Vom Online-Seminar zur gemeinsamen europäischen Veranstaltung
Blended-Intensive-Programs (BIPs) bieten Lehrenden innovative Möglichkeiten der internationalen Zusammenarbeit und Lernenden die Teilnahme an intensiven Kurzzeitprogrammen im In- und Ausland
International, intensiv und im Online- und Präsenzformat müssen hochschulübergreifende, durch Erasmus geförderte Blended-Intensive-Programs (BIPs) sein. Dr. Dennis Redeker vom Zentrum für Medien-, Kommunikations- und Informationsforschung (ZeMKI) koordinierte das erste BIP an der Universität Bremen mit sieben europäischen Partnern. Bei up2date. berichten der Organisator und teilnehmende Studierende über ihre Erfahrungen mit dem Programm.

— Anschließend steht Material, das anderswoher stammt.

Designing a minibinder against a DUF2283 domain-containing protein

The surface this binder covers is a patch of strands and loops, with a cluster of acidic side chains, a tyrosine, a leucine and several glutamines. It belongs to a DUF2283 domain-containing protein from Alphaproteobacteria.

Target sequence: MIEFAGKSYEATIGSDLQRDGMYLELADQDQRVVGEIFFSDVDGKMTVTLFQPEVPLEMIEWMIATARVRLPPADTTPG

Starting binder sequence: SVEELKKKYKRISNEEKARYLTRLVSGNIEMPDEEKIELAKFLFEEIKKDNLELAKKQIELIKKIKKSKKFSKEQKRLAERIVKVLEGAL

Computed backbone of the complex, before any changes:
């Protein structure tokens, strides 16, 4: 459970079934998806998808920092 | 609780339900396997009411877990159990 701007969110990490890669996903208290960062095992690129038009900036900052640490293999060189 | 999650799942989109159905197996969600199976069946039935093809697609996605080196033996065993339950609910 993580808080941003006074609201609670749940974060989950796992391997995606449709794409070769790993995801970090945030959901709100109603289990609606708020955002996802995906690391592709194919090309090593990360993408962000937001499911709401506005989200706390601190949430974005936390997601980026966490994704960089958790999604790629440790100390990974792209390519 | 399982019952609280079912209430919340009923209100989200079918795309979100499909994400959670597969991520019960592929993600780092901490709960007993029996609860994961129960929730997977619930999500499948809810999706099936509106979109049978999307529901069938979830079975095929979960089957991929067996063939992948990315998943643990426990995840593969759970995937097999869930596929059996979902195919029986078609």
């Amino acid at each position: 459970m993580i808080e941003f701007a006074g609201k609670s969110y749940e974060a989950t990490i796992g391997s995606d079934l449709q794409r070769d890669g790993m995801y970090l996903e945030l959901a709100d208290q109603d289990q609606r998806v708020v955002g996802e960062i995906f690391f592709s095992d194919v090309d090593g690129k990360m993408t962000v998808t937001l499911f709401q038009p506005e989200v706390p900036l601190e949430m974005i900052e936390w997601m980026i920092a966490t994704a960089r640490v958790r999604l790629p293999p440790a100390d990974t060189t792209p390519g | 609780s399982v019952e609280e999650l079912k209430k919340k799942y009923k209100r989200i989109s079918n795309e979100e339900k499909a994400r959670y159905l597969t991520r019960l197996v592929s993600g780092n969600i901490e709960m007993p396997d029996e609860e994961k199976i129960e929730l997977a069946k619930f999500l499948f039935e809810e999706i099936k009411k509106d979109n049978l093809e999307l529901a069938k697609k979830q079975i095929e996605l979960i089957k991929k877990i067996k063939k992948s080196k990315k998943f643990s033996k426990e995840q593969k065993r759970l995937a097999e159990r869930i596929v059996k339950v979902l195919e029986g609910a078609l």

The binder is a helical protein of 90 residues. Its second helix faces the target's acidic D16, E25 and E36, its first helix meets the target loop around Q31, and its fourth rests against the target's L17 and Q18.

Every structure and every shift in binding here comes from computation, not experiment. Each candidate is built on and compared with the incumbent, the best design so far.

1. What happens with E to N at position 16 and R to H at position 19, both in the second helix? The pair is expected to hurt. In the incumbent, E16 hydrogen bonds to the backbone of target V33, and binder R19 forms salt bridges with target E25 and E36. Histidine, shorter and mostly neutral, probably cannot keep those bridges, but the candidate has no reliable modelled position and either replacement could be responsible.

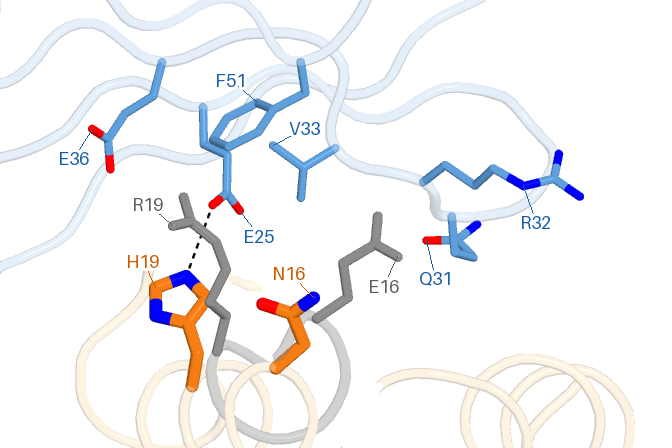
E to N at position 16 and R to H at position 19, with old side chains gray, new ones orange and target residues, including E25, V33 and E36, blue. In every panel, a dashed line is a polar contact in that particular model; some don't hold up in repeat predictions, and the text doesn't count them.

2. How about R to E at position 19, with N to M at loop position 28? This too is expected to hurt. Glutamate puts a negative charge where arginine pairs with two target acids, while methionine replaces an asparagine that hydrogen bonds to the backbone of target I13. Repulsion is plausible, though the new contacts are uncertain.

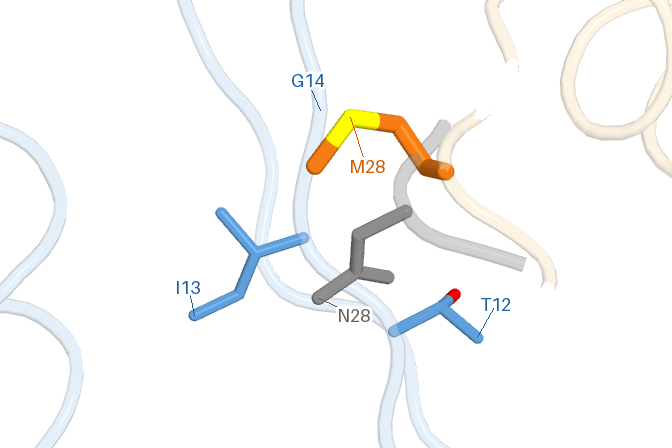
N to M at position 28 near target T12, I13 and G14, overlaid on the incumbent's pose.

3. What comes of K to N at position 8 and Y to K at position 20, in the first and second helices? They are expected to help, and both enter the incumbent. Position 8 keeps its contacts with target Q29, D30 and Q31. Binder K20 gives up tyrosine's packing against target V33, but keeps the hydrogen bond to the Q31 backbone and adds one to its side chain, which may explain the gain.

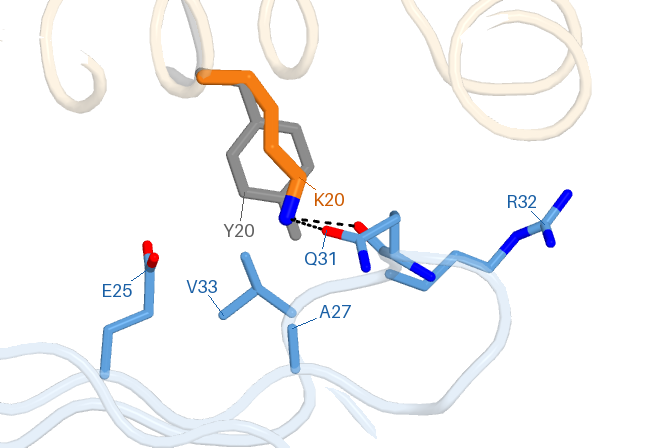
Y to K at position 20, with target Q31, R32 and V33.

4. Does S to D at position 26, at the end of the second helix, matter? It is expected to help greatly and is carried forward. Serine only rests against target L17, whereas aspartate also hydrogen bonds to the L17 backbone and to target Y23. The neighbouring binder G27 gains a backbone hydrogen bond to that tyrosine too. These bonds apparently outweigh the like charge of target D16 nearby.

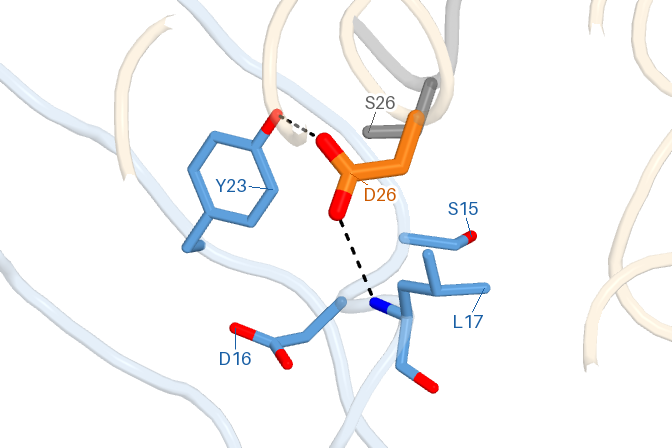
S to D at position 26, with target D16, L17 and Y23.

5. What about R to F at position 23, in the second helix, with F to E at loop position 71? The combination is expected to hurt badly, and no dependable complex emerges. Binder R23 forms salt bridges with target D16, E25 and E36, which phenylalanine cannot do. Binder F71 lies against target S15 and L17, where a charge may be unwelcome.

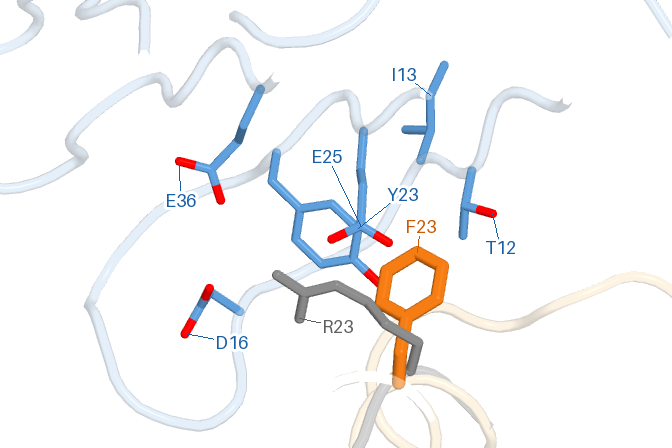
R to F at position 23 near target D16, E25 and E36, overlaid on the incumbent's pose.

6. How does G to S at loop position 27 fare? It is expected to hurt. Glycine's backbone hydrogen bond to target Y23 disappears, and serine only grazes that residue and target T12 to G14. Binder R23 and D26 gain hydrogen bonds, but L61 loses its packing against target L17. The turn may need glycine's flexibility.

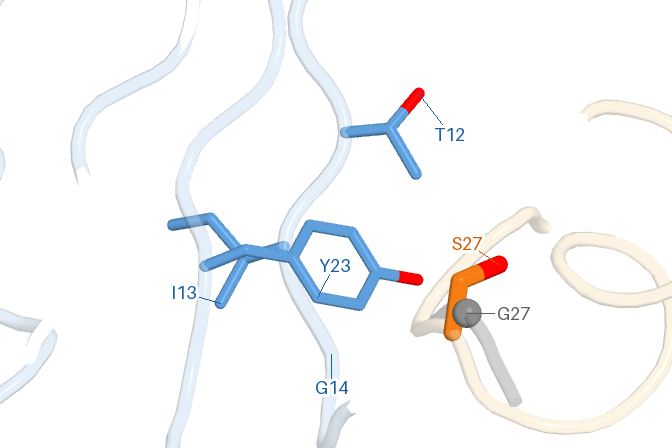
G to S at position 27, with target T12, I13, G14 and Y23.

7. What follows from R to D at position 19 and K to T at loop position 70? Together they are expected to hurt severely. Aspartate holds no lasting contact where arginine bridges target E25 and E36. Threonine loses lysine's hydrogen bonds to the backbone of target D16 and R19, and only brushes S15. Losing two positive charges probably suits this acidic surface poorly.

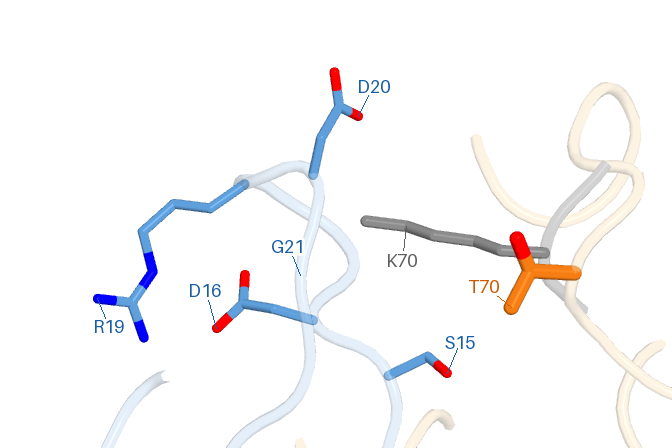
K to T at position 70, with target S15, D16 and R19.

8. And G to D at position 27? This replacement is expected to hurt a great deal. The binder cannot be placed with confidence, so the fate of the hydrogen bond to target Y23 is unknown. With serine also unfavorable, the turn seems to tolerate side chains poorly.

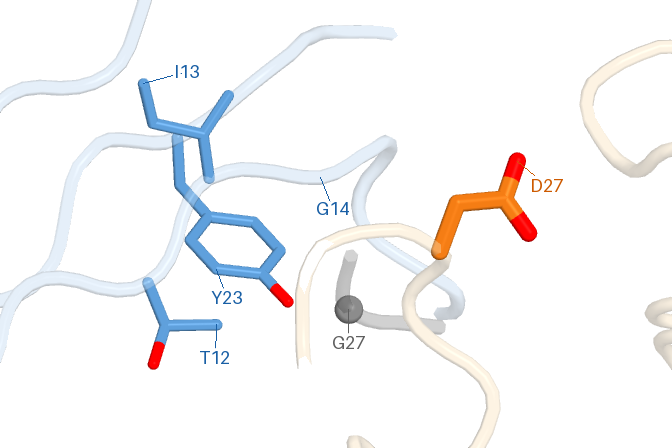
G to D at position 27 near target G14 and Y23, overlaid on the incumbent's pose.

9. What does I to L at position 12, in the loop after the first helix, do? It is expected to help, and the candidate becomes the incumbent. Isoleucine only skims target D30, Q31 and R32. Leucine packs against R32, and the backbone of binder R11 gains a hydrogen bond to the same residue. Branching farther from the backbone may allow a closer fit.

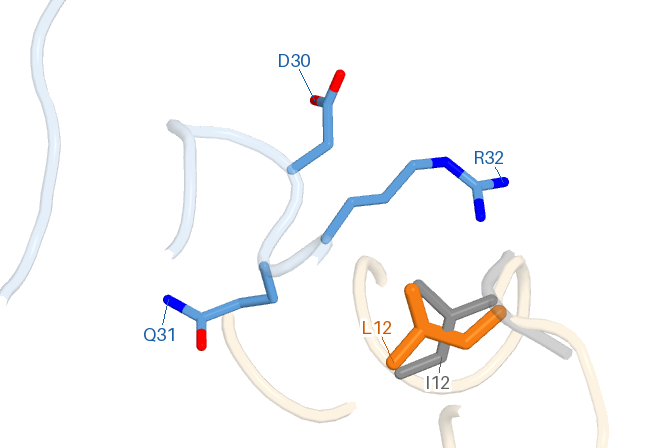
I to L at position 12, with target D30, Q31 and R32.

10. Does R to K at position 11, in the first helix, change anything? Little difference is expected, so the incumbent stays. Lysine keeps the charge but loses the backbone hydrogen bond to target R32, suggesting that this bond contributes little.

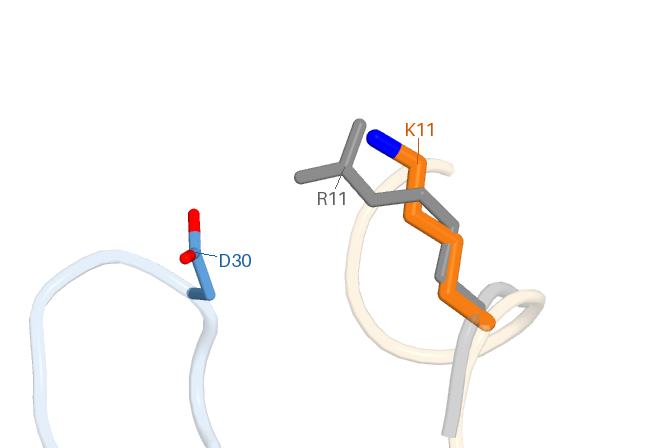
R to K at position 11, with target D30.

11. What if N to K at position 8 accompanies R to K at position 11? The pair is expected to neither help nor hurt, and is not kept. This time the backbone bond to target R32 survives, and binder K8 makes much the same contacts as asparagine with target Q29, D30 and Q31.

Herr Redeker, was ist ein Blended-Intensive-Program (BIP) und was wird durch Erasmus+ gefördert?
Blended-Intensive-Programs erfordern, dass mindestens drei Erasmus+ förderfähige Hochschulen mit Studierenden und Lehrenden in einem “blended” Format, also virtuell und vor Ort, zusammenarbeiten. Die Themen sind frei wählbar. Dies kann zum Beispiel eine Sommer- oder Winterschule, eine Exkursion, ein Staff Event oder sonstige gemeinsame intensive Lehrveranstaltungen für Studierende, Doktorand:innen oder Hochschulmitarbeitende sein. Die Teilnahme an einem BIP ist auch eine gute Möglichkeit für Personen, die nicht für ein ganzes Semester ins Ausland gehen können oder wollen, Auslandserfahrung zu sammeln.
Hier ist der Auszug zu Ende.